## Data extract:
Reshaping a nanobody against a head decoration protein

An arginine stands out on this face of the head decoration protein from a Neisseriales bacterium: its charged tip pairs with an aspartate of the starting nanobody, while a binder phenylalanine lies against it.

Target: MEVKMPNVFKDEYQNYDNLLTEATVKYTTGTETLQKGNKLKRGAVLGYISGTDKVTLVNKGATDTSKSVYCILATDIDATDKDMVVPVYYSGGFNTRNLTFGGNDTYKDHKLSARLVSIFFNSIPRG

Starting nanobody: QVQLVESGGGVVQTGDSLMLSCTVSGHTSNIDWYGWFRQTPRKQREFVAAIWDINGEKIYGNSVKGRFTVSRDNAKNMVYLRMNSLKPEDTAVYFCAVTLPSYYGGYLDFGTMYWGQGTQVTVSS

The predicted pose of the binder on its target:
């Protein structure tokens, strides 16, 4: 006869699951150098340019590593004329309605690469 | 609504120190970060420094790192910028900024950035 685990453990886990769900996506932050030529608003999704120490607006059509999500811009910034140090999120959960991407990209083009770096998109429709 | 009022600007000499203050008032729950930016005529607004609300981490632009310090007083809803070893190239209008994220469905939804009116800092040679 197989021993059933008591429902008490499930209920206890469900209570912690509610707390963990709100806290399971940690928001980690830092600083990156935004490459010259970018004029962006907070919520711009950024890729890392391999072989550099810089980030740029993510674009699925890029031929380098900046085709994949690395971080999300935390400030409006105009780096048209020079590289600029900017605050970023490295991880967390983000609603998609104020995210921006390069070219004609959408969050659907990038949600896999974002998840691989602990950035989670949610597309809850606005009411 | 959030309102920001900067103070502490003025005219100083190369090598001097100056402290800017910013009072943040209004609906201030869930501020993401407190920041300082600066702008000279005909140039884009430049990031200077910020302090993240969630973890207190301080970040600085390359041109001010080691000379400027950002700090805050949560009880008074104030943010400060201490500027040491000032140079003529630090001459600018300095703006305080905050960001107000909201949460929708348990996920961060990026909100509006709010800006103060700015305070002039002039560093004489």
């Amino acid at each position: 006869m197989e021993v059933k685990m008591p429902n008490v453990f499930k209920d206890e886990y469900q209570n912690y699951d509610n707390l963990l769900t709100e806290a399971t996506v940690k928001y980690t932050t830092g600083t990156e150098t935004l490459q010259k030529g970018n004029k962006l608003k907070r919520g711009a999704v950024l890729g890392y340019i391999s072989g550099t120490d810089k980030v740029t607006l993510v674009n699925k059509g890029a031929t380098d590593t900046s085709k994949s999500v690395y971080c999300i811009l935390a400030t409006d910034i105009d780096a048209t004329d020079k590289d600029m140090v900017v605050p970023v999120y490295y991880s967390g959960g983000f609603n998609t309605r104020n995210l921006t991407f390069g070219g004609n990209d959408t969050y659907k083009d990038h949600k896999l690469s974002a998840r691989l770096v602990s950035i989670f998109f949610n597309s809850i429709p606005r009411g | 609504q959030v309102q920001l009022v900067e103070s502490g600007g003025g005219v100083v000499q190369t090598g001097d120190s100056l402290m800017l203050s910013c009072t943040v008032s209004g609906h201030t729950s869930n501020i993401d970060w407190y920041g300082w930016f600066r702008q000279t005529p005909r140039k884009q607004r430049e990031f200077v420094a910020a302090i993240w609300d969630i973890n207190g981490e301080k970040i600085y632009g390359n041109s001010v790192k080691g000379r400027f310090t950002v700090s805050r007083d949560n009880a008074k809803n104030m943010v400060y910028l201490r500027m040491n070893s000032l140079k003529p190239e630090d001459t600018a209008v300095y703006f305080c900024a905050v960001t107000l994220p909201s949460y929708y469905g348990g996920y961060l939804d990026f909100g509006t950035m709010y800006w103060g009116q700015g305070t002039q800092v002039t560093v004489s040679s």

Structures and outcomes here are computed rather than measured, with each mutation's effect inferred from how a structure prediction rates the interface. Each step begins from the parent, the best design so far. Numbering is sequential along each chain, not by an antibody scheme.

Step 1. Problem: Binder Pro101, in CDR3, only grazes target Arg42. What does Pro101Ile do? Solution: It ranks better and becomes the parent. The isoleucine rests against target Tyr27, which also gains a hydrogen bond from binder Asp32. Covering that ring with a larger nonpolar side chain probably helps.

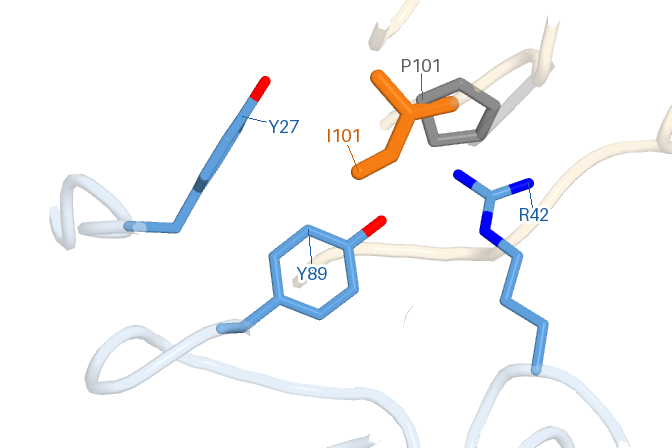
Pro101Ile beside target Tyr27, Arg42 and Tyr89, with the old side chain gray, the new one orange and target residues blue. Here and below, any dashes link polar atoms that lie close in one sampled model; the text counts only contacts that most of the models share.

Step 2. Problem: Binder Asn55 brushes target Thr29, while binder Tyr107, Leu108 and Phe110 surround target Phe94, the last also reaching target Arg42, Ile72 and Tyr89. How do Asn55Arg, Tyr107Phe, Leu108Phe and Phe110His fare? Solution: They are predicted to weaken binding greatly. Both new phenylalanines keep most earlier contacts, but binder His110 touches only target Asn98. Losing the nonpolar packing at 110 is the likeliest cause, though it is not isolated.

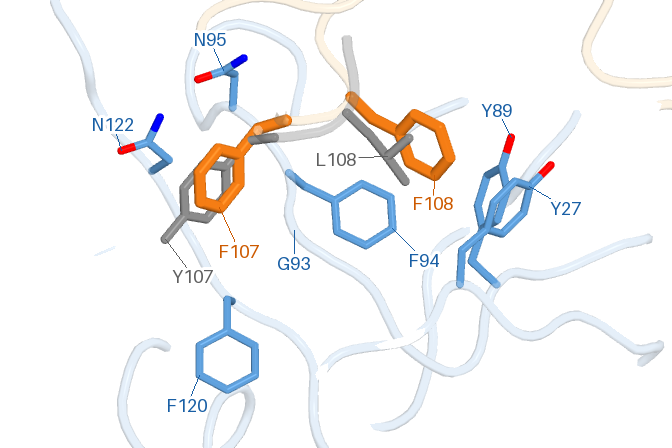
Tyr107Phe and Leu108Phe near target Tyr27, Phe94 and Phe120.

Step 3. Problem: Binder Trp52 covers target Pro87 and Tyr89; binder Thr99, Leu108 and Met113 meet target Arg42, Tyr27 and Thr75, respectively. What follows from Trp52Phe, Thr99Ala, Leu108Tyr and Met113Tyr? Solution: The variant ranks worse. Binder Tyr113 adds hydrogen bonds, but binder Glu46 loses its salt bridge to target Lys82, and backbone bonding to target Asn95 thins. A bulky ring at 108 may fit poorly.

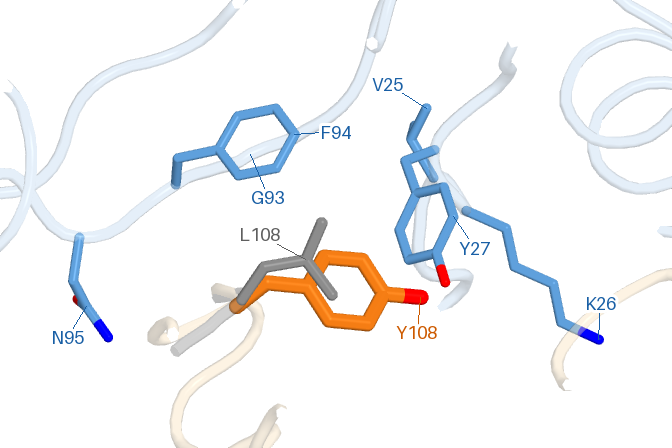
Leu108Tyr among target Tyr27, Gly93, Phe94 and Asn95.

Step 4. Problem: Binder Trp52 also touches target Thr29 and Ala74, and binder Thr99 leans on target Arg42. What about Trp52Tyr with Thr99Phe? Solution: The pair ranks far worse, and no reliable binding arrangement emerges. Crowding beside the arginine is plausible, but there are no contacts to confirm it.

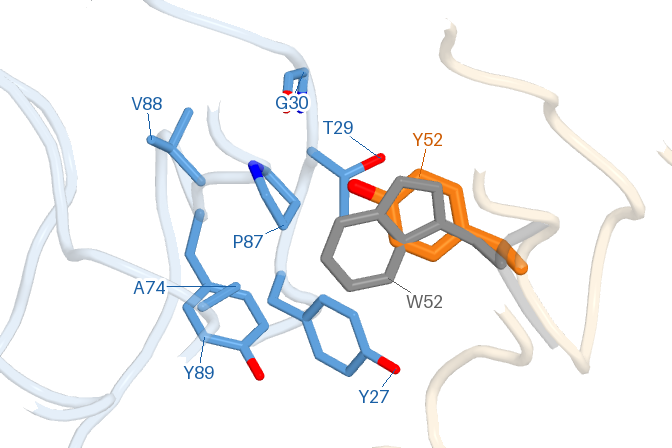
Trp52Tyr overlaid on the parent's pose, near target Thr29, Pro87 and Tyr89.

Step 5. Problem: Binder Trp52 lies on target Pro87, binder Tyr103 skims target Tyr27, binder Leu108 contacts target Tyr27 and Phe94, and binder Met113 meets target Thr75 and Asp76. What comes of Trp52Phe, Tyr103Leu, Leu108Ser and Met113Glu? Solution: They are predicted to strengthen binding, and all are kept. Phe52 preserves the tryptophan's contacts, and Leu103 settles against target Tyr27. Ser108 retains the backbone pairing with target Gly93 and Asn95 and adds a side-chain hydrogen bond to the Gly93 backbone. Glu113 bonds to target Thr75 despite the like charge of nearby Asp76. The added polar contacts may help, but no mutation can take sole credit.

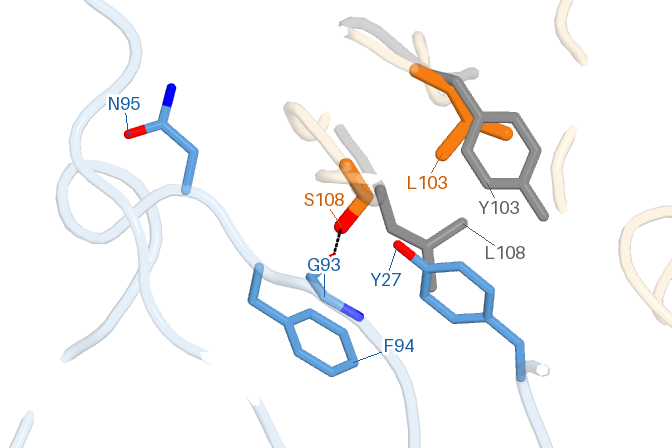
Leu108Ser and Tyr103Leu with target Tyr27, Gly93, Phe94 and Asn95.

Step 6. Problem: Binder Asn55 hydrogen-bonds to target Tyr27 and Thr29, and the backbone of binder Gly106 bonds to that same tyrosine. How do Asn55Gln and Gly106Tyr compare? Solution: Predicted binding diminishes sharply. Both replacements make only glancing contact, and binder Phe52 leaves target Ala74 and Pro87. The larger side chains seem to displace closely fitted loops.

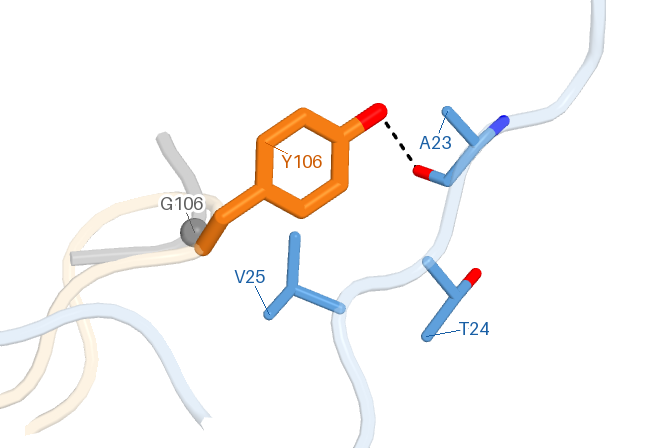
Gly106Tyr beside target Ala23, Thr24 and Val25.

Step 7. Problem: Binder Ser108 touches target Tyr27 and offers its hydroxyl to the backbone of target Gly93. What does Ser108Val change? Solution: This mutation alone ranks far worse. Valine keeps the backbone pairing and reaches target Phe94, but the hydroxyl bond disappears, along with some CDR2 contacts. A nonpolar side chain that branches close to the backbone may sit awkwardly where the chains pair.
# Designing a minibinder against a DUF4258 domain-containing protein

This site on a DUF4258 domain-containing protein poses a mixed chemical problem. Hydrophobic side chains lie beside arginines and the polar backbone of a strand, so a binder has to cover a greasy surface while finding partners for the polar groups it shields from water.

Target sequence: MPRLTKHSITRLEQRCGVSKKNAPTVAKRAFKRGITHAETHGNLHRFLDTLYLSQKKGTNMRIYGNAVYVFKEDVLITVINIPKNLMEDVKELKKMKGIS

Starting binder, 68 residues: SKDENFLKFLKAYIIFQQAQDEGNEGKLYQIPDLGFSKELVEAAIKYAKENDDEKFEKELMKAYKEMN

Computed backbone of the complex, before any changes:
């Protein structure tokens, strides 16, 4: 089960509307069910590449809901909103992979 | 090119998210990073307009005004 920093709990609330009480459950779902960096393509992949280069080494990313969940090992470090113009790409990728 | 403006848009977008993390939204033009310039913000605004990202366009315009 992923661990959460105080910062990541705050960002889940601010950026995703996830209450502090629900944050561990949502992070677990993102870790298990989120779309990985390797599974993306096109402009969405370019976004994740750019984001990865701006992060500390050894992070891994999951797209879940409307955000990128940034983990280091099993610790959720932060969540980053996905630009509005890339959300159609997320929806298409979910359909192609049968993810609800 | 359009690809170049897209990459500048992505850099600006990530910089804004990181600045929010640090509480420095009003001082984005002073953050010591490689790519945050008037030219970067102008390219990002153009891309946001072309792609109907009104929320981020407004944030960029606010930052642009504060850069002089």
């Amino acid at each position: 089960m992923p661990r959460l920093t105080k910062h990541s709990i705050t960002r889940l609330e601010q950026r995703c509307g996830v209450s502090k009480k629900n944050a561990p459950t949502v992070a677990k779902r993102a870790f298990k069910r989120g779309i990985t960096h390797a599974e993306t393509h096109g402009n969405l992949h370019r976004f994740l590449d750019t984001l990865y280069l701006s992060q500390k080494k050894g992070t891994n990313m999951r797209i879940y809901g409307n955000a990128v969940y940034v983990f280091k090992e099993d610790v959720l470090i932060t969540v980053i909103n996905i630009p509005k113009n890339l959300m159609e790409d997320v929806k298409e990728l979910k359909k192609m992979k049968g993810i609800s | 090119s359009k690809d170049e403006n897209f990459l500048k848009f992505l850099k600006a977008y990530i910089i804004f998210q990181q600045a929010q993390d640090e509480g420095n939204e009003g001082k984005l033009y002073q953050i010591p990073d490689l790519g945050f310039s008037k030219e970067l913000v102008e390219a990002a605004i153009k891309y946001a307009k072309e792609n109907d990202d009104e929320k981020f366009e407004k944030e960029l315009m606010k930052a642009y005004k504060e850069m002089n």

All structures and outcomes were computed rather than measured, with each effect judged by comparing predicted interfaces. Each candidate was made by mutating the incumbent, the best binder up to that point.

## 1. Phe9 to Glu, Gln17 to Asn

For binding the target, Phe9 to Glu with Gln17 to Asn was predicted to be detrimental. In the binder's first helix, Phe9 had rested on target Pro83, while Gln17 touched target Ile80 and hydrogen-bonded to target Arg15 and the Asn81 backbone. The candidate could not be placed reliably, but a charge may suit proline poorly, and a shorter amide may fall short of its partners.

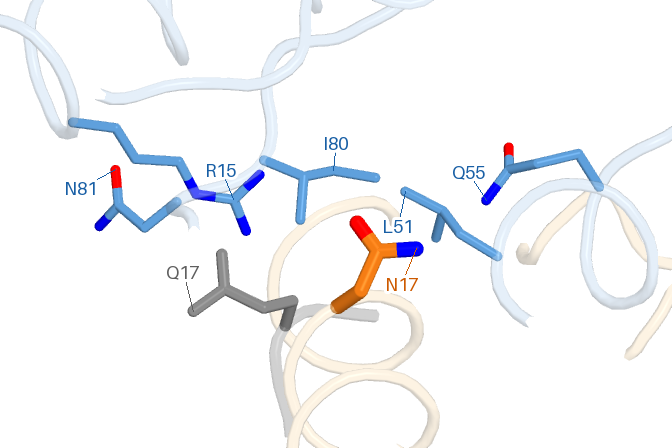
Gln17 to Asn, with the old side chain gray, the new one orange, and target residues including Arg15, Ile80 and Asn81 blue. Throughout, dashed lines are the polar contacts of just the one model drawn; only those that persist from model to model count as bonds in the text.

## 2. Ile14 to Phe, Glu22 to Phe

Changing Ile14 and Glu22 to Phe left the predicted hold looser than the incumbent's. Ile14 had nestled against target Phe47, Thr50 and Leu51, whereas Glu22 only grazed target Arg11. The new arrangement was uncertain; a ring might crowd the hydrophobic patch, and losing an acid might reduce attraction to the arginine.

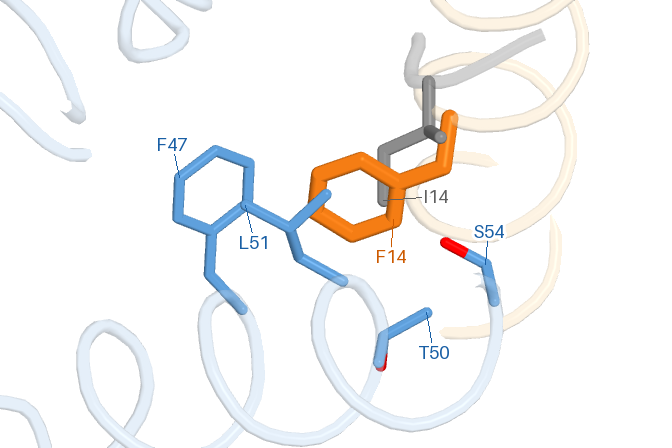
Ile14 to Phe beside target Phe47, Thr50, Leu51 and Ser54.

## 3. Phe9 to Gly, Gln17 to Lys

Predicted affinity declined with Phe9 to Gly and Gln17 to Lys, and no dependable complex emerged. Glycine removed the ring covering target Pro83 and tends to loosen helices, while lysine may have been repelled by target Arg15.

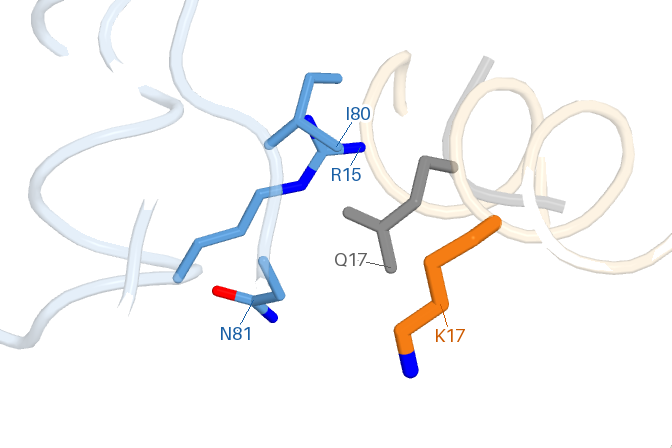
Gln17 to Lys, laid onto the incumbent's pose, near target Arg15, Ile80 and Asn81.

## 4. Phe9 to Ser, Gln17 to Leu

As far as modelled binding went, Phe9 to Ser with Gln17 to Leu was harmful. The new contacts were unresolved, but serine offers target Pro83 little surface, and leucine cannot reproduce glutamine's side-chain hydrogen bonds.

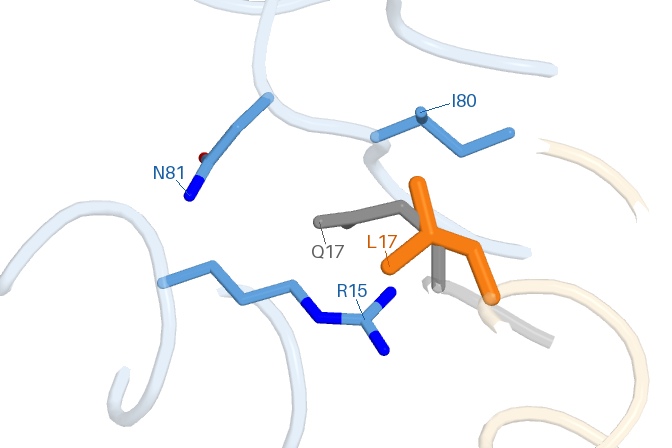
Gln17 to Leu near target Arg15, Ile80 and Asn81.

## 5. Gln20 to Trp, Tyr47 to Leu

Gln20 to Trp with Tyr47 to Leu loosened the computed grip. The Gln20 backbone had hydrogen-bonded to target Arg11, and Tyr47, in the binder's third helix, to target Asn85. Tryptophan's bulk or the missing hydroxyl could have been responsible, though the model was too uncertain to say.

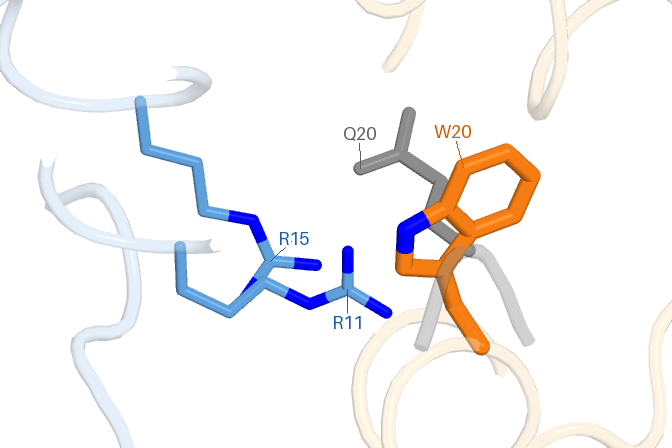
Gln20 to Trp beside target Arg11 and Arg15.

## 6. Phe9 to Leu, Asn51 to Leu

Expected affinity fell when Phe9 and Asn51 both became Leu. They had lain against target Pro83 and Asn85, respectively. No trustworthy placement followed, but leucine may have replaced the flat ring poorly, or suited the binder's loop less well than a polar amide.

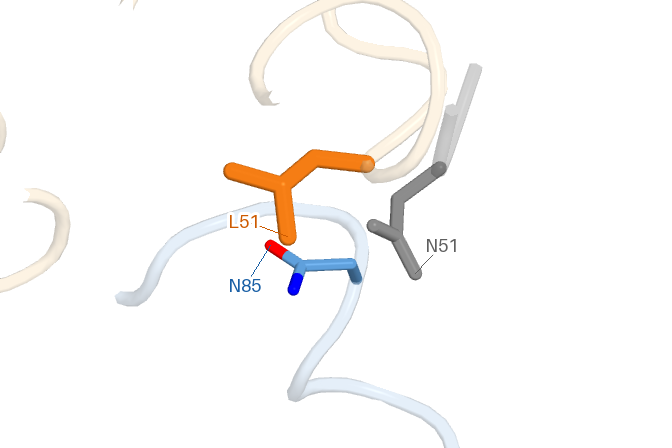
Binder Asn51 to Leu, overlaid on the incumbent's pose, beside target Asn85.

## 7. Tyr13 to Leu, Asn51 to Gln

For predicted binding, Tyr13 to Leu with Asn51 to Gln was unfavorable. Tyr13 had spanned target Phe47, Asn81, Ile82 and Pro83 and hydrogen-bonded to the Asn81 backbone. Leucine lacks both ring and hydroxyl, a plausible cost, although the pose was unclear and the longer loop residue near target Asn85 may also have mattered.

## Your task:
Your answer should consist of each line above in which "overlaid" appears.

## Written answer:
Trp52Tyr overlaid on the parent's pose, near target Thr29, Pro87 and Tyr89.
Binder Asn51 to Leu, overlaid on the incumbent's pose, beside target Asn85.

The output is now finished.